__Task statement__
Repeat the following data exactly, omitting pictures.
● ● ● ● ● ● ●
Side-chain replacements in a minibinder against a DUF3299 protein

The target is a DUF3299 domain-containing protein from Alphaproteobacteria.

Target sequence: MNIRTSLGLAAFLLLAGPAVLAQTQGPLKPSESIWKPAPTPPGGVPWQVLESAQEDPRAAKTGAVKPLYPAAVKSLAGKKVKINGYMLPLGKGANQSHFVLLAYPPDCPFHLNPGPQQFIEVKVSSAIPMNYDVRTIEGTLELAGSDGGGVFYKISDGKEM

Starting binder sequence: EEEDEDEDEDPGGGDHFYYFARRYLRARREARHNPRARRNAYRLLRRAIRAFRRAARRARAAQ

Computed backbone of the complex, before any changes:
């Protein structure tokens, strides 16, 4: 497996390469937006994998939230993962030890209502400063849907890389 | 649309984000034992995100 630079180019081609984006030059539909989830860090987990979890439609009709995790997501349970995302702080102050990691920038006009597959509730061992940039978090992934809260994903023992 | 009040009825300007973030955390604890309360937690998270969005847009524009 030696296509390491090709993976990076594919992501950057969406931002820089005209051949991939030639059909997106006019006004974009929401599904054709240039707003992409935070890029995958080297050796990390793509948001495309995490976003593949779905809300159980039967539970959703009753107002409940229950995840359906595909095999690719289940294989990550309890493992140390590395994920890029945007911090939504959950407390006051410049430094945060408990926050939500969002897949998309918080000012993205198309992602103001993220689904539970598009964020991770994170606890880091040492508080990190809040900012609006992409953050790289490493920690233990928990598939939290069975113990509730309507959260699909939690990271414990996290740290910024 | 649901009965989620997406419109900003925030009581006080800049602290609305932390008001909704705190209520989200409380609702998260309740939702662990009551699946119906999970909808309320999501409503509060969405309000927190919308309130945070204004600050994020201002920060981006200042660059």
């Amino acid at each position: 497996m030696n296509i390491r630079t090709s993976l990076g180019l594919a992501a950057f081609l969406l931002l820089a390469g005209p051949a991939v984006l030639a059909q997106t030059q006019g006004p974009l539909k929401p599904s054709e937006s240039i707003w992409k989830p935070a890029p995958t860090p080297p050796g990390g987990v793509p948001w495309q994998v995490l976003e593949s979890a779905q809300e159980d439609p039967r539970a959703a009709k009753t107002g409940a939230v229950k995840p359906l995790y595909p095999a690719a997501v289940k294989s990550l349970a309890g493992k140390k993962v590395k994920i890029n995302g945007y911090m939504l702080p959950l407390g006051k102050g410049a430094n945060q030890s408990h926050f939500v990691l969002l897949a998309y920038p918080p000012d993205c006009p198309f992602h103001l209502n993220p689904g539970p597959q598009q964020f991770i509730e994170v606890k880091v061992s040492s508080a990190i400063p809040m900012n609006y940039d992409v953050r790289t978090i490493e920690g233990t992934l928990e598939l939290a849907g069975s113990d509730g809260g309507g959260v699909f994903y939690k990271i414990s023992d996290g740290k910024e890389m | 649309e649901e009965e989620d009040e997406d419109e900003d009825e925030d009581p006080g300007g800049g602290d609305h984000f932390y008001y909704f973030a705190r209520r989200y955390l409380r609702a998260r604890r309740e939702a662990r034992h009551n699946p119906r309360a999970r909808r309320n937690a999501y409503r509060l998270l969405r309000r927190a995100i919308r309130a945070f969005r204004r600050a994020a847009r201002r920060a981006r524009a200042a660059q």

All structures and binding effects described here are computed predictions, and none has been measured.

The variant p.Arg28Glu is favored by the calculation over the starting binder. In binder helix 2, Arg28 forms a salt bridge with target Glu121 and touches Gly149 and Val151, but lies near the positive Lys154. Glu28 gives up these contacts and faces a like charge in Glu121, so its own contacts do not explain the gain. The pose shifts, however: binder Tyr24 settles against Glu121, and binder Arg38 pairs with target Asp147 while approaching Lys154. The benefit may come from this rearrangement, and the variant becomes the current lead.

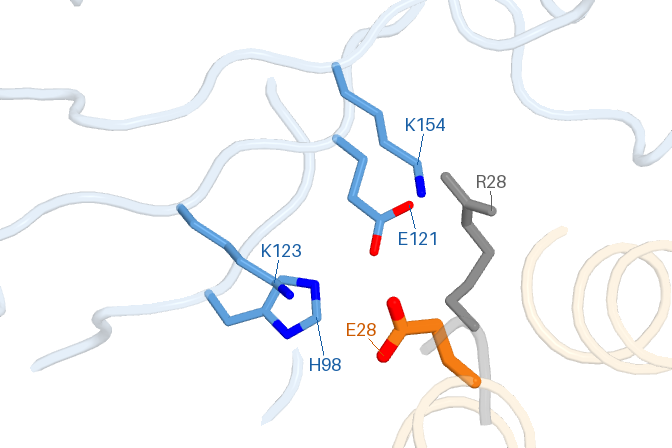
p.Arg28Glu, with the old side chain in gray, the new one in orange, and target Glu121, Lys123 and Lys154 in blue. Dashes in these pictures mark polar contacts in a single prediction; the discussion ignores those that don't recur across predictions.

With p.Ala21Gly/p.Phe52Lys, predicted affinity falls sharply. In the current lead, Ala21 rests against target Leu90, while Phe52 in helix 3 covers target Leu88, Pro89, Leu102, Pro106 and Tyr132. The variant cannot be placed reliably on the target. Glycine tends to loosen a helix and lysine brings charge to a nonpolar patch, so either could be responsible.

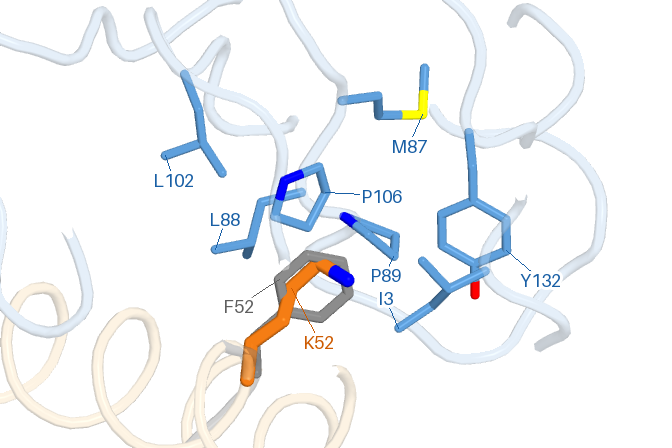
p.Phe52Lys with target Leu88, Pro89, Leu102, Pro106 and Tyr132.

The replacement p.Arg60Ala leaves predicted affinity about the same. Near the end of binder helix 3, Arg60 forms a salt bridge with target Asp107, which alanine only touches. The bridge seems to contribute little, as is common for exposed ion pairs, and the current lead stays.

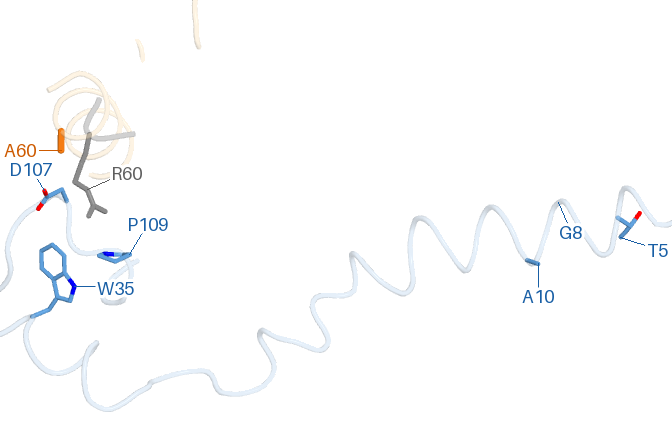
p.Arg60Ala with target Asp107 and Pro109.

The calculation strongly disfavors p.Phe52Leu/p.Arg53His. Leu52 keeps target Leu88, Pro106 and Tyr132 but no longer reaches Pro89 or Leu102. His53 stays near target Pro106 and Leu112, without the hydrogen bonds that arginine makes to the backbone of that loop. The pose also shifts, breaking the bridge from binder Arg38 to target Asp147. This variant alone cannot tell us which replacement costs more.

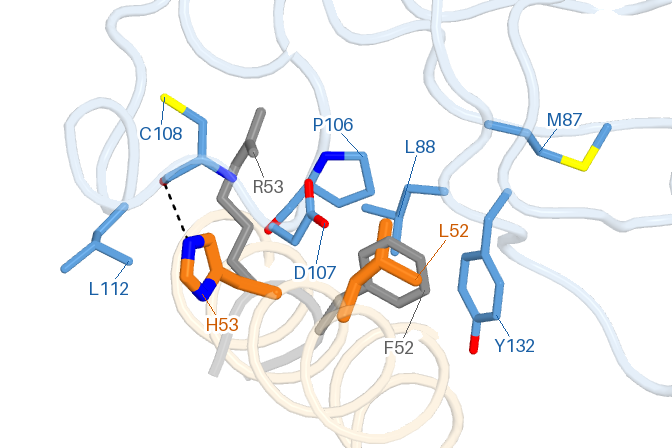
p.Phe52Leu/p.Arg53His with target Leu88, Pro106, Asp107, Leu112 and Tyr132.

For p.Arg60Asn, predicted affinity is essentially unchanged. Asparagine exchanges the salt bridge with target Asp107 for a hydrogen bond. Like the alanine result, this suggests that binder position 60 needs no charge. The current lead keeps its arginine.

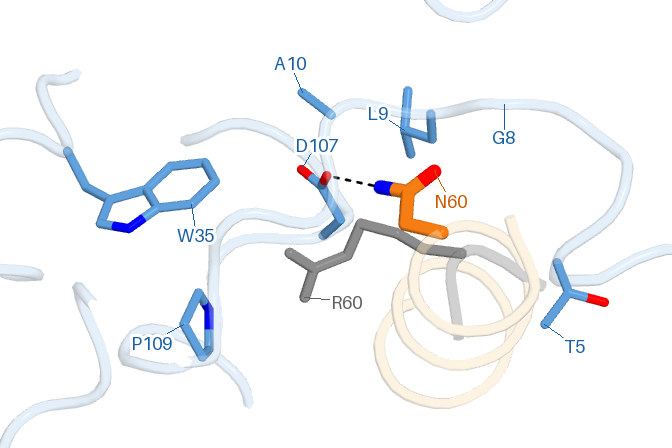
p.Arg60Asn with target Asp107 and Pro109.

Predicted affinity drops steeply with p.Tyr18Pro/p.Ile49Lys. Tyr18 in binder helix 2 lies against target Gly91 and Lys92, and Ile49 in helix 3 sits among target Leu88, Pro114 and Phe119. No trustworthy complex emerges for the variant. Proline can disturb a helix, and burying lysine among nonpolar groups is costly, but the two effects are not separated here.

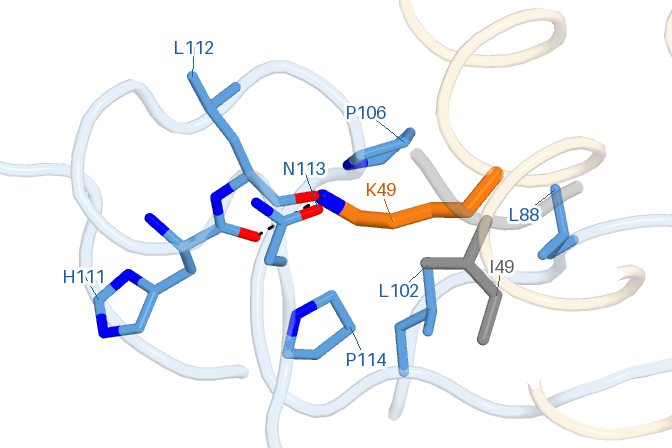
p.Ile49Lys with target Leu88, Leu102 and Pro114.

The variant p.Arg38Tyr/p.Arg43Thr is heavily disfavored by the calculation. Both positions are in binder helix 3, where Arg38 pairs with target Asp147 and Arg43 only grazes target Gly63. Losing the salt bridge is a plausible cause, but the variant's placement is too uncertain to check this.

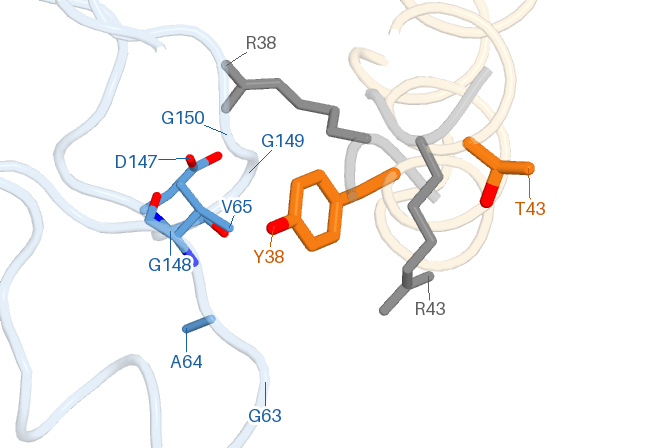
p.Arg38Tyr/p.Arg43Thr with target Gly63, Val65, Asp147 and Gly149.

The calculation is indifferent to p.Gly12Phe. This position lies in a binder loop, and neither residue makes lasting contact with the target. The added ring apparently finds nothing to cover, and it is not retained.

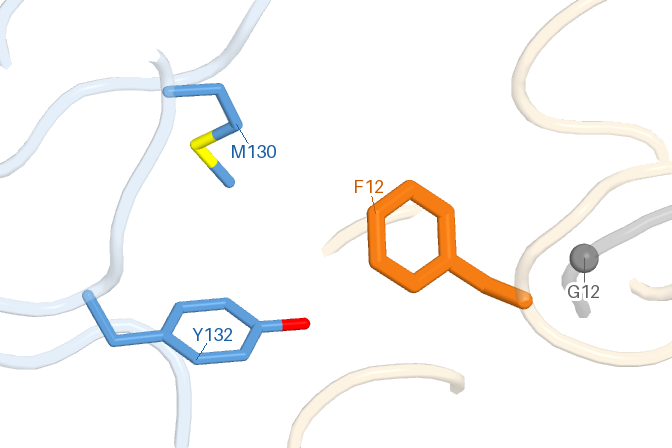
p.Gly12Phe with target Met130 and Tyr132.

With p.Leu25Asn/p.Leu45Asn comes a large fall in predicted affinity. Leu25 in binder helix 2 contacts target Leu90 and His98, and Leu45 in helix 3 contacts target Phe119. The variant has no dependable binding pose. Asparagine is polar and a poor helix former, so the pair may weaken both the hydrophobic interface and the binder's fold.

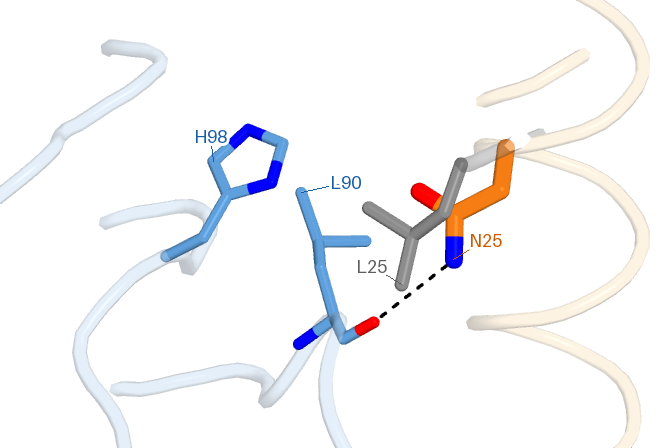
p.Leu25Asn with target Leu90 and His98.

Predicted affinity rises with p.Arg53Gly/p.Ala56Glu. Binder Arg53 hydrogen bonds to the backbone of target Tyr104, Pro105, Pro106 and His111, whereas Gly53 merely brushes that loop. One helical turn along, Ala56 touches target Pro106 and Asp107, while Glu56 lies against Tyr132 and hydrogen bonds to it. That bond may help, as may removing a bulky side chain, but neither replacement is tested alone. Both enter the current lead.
● ● ● ● ● ● ●
__Answer space__
Side-chain replacements in a minibinder against a DUF3299 protein

The target is a DUF3299 domain-containing protein from Alphaproteobacteria.

Target sequence: MNIRTSLGLAAFLLLAGPAVLAQTQGPLKPSESIWKPAPTPPGGVPWQVLESAQEDPRAAKTGAVKPLYPAAVKSLAGKKVKINGYMLPLGKGANQSHFVLLAYPPDCPFHLNPGPQQFIEVKVSSAIPMNYDVRTIEGTLELAGSDGGGVFYKISDGKEM

Starting binder sequence: EEEDEDEDEDPGGGDHFYYFARRYLRARREARHNPRARRNAYRLLRRAIRAFRRAARRARAAQ

Computed backbone of the complex, before any changes:
């Protein structure tokens, strides 16, 4: 497996390469937006994998939230993962030890209502400063849907890389 | 649309984000034992995100 630079180019081609984006030059539909989830860090987990979890439609009709995790997501349970995302702080102050990691920038006009597959509730061992940039978090992934809260994903023992 | 009040009825300007973030955390604890309360937690998270969005847009524009 030696296509390491090709993976990076594919992501950057969406931002820089005209051949991939030639059909997106006019006004974009929401599904054709240039707003992409935070890029995958080297050796990390793509948001495309995490976003593949779905809300159980039967539970959703009753107002409940229950995840359906595909095999690719289940294989990550309890493992140390590395994920890029945007911090939504959950407390006051410049430094945060408990926050939500969002897949998309918080000012993205198309992602103001993220689904539970598009964020991770994170606890880091040492508080990190809040900012609006992409953050790289490493920690233990928990598939939290069975113990509730309507959260699909939690990271414990996290740290910024 | 649901009965989620997406419109900003925030009581006080800049602290609305932390008001909704705190209520989200409380609702998260309740939702662990009551699946119906999970909808309320999501409503509060969405309000927190919308309130945070204004600050994020201002920060981006200042660059």
């Amino acid at each position: 497996m030696n296509i390491r630079t090709s993976l990076g180019l594919a992501a950057f081609l969406l931002l820089a390469g005209p051949a991939v984006l030639a059909q997106t030059q006019g006004p974009l539909k929401p599904s054709e937006s240039i707003w992409k989830p935070a890029p995958t860090p080297p050796g990390g987990v793509p948001w495309q994998v995490l976003e593949s979890a779905q809300e159980d439609p039967r539970a959703a009709k009753t107002g409940a939230v229950k995840p359906l995790y595909p095999a690719a997501v289940k294989s990550l349970a309890g493992k140390k993962v590395k994920i890029n995302g945007y911090m939504l702080p959950l407390g006051k102050g410049a430094n945060q030890s408990h926050f939500v990691l969002l897949a998309y920038p918080p000012d993205c006009p198309f992602h103001l209502n993220p689904g539970p597959q598009q964020f991770i509730e994170v606890k880091v061992s040492s508080a990190i400063p809040m900012n609006y940039d992409v953050r790289t978090i490493e920690g233990t992934l928990e598939l939290a849907g069975s113990d509730g809260g309507g959260v699909f994903y939690k990271i414990s023992d996290g740290k910024e890389m | 649309e649901e009965e989620d009040e997406d419109e900003d009825e925030d009581p006080g300007g800049g602290d609305h984000f932390y008001y909704f973030a705190r209520r989200y955390l409380r609702a998260r604890r309740e939702a662990r034992h009551n699946p119906r309360a999970r909808r309320n937690a999501y409503r509060l998270l969405r309000r927190a995100i919308r309130a945070f969005r204004r600050a994020a847009r201002r920060a981006r524009a200042a660059q």

All structures and binding effects described here are computed predictions, and none has been measured.

The variant p.Arg28Glu is favored by the calculation over the starting binder. In binder helix 2, Arg28 forms a salt bridge with target Glu121 and touches Gly149 and Val151, but lies near the positive Lys154. Glu28 gives up these contacts and faces a like charge in Glu121, so its own contacts do not explain the gain. The pose shifts, however: binder Tyr24 settles against Glu121, and binder Arg38 pairs with target Asp147 while approaching Lys154. The benefit may come from this rearrangement, and the variant becomes the current lead.

p.Arg28Glu, with the old side chain in gray, the new one in orange, and target Glu121, Lys123 and Lys154 in blue. Dashes in these pictures mark polar contacts in a single prediction; the discussion ignores those that don't recur across predictions.

With p.Ala21Gly/p.Phe52Lys, predicted affinity falls sharply. In the current lead, Ala21 rests against target Leu90, while Phe52 in helix 3 covers target Leu88, Pro89, Leu102, Pro106 and Tyr132. The variant cannot be placed reliably on the target. Glycine tends to loosen a helix and lysine brings charge to a nonpolar patch, so either could be responsible.

p.Phe52Lys with target Leu88, Pro89, Leu102, Pro106 and Tyr132.

The replacement p.Arg60Ala leaves predicted affinity about the same. Near the end of binder helix 3, Arg60 forms a salt bridge with target Asp107, which alanine only touches. The bridge seems to contribute little, as is common for exposed ion pairs, and the current lead stays.

p.Arg60Ala with target Asp107 and Pro109.

The calculation strongly disfavors p.Phe52Leu/p.Arg53His. Leu52 keeps target Leu88, Pro106 and Tyr132 but no longer reaches Pro89 or Leu102. His53 stays near target Pro106 and Leu112, without the hydrogen bonds that arginine makes to the backbone of that loop. The pose also shifts, breaking the bridge from binder Arg38 to target Asp147. This variant alone cannot tell us which replacement costs more.

p.Phe52Leu/p.Arg53His with target Leu88, Pro106, Asp107, Leu112 and Tyr132.

For p.Arg60Asn, predicted affinity is essentially unchanged. Asparagine exchanges the salt bridge with target Asp107 for a hydrogen bond. Like the alanine result, this suggests that binder position 60 needs no charge. The current lead keeps its arginine.

p.Arg60Asn with target Asp107 and Pro109.

Predicted affinity drops steeply with p.Tyr18Pro/p.Ile49Lys. Tyr18 in binder helix 2 lies against target Gly91 and Lys92, and Ile49 in helix 3 sits among target Leu88, Pro114 and Phe119. No trustworthy complex emerges for the variant. Proline can disturb a helix, and burying lysine among nonpolar groups is costly, but the two effects are not separated here.

p.Ile49Lys with target Leu88, Leu102 and Pro114.

The variant p.Arg38Tyr/p.Arg43Thr is heavily disfavored by the calculation. Both positions are in binder helix 3, where Arg38 pairs with target Asp147 and Arg43 only grazes target Gly63. Losing the salt bridge is a plausible cause, but the variant's placement is too uncertain to check this.

p.Arg38Tyr/p.Arg43Thr with target Gly63, Val65, Asp147 and Gly149.

The calculation is indifferent to p.Gly12Phe. This position lies in a binder loop, and neither residue makes lasting contact with the target. The added ring apparently finds nothing to cover, and it is not retained.

p.Gly12Phe with target Met130 and Tyr132.

With p.Leu25Asn/p.Leu45Asn comes a large fall in predicted affinity. Leu25 in binder helix 2 contacts target Leu90 and His98, and Leu45 in helix 3 contacts target Phe119. The variant has no dependable binding pose. Asparagine is polar and a poor helix former, so the pair may weaken both the hydrophobic interface and the binder's fold.

p.Leu25Asn with target Leu90 and His98.

Predicted affinity rises with p.Arg53Gly/p.Ala56Glu. Binder Arg53 hydrogen bonds to the backbone of target Tyr104, Pro105, Pro106 and His111, whereas Gly53 merely brushes that loop. One helical turn along, Ala56 touches target Pro106 and Asp107, while Glu56 lies against Tyr132 and hydrogen bonds to it. That bond may help, as may removing a bulky side chain, but neither replacement is tested alone. Both enter the current lead.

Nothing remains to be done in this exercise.